[Data excerpts]
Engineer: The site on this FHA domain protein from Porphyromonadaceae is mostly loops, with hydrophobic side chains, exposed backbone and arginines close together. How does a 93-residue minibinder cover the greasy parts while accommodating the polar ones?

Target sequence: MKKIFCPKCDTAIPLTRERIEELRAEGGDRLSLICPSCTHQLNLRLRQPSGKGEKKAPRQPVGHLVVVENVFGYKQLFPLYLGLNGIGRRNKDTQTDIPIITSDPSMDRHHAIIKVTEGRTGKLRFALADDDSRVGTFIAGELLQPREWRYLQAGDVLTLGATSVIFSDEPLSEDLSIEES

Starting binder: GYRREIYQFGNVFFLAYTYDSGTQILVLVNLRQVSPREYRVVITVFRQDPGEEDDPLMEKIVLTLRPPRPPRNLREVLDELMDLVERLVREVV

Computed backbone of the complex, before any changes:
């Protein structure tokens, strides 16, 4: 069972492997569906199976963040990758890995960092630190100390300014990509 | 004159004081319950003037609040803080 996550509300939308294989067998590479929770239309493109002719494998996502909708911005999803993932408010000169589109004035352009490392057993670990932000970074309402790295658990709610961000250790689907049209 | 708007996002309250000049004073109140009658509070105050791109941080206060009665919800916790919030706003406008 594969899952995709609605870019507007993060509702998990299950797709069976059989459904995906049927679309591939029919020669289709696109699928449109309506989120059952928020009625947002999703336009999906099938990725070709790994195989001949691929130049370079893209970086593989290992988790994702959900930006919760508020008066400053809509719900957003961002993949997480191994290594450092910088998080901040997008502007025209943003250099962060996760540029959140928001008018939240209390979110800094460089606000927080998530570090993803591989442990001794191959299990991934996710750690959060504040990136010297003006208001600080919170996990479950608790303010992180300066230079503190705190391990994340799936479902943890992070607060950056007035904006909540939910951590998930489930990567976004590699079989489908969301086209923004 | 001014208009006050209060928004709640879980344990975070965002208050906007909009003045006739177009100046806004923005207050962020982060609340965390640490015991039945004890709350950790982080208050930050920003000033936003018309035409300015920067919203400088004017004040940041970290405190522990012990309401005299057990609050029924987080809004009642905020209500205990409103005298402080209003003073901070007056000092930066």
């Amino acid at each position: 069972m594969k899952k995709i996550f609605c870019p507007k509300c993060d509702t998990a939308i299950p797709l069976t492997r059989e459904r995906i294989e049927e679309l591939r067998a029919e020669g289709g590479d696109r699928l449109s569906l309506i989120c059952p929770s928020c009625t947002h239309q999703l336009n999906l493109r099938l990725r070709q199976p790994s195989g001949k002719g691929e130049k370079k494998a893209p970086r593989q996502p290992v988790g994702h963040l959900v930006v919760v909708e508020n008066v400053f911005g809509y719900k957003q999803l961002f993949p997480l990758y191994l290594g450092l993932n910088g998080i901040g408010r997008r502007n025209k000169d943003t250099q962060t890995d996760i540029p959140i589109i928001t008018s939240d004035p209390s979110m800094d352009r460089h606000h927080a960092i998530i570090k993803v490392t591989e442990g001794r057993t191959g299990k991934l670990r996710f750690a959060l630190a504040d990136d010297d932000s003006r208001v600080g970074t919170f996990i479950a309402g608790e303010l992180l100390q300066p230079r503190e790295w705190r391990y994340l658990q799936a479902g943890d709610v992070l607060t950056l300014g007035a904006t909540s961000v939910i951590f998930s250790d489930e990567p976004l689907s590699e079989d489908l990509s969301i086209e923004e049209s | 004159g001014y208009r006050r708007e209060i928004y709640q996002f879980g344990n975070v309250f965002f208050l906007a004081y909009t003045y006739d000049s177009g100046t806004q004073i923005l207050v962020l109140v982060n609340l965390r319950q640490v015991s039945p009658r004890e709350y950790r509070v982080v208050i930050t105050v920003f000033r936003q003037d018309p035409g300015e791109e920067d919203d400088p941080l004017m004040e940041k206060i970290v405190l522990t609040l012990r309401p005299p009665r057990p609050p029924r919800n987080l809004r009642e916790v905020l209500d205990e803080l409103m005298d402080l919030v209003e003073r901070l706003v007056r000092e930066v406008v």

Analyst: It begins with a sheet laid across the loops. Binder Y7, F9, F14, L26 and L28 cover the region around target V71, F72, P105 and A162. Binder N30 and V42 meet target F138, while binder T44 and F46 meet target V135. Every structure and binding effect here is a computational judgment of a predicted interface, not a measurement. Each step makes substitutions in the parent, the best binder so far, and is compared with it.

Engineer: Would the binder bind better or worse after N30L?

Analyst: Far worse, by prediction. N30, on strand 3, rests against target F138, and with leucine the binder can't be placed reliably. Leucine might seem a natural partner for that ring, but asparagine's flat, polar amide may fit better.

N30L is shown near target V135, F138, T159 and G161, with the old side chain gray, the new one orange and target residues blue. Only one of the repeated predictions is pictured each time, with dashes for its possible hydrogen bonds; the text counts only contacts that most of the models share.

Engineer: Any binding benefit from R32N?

...

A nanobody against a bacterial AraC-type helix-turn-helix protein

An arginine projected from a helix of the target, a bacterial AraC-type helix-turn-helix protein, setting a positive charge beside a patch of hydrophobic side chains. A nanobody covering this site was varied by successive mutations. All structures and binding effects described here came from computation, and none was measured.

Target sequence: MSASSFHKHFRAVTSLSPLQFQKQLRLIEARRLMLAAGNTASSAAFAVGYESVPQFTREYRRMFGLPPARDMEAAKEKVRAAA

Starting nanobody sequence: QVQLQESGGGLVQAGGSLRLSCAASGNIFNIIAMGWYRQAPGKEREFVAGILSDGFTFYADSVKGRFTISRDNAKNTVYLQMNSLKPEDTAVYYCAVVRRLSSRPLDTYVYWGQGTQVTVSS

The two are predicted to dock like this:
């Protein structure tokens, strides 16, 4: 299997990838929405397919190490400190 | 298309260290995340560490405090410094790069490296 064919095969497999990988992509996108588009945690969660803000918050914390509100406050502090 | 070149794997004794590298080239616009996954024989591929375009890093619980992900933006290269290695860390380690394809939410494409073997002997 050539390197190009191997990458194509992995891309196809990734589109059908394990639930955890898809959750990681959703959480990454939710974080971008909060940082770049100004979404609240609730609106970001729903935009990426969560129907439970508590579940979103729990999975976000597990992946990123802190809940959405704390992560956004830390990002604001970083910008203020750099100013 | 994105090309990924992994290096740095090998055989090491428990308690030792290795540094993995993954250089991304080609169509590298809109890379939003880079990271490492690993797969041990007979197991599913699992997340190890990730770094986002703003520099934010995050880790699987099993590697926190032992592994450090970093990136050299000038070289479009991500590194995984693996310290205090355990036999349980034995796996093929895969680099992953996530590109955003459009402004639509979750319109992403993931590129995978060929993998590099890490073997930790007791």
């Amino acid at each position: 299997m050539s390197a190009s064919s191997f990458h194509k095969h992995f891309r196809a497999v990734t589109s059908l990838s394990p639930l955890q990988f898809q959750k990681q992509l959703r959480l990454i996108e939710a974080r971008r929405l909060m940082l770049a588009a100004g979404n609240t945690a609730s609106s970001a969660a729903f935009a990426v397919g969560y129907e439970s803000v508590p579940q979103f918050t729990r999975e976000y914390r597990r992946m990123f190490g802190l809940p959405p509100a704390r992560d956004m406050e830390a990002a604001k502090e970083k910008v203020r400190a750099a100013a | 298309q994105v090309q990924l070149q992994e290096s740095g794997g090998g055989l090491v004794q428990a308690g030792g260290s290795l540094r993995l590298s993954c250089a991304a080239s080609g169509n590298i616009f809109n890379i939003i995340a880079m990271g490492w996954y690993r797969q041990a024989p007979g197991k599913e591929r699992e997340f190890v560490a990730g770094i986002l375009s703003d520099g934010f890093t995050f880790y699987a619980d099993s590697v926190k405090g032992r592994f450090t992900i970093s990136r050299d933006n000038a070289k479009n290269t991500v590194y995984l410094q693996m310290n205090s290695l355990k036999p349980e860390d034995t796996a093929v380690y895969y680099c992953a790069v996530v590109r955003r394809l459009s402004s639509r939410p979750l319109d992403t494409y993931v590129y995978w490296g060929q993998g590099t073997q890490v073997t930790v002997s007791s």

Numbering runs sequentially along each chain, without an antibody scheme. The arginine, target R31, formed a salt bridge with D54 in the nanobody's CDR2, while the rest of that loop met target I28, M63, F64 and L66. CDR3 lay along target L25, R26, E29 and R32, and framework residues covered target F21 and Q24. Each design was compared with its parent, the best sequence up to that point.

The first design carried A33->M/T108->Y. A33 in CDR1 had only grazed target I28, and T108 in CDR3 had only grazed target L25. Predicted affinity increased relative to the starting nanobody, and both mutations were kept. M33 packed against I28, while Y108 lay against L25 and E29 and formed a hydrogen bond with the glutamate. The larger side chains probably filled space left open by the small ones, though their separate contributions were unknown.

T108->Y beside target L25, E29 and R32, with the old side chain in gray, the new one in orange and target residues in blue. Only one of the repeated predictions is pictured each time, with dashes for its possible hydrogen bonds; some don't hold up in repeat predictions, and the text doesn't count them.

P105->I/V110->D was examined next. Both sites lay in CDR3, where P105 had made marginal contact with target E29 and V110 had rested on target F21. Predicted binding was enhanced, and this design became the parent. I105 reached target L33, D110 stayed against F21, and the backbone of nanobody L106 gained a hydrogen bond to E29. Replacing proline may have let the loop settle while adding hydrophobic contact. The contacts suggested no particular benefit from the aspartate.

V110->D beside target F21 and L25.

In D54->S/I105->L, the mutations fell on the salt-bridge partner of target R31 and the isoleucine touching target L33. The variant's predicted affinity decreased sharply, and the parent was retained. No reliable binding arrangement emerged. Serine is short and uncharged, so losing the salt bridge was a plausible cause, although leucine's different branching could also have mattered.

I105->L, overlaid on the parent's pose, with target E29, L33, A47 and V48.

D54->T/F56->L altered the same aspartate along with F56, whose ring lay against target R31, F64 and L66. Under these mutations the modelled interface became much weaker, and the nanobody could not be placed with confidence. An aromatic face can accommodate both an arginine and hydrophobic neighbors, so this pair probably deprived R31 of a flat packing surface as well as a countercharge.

#### The task:
Copy the records above exactly, beginning at the line that contains "Engineer: The site" and stopping after the line that contains "Computed backbone of".

#### Response to this exercise:
Engineer: The site on this FHA domain protein from Porphyromonadaceae is mostly loops, with hydrophobic side chains, exposed backbone and arginines close together. How does a 93-residue minibinder cover the greasy parts while accommodating the polar ones?

Target sequence: MKKIFCPKCDTAIPLTRERIEELRAEGGDRLSLICPSCTHQLNLRLRQPSGKGEKKAPRQPVGHLVVVENVFGYKQLFPLYLGLNGIGRRNKDTQTDIPIITSDPSMDRHHAIIKVTEGRTGKLRFALADDDSRVGTFIAGELLQPREWRYLQAGDVLTLGATSVIFSDEPLSEDLSIEES

Starting binder: GYRREIYQFGNVFFLAYTYDSGTQILVLVNLRQVSPREYRVVITVFRQDPGEEDDPLMEKIVLTLRPPRPPRNLREVLDELMDLVERLVREVV

Computed backbone of the complex, before any changes:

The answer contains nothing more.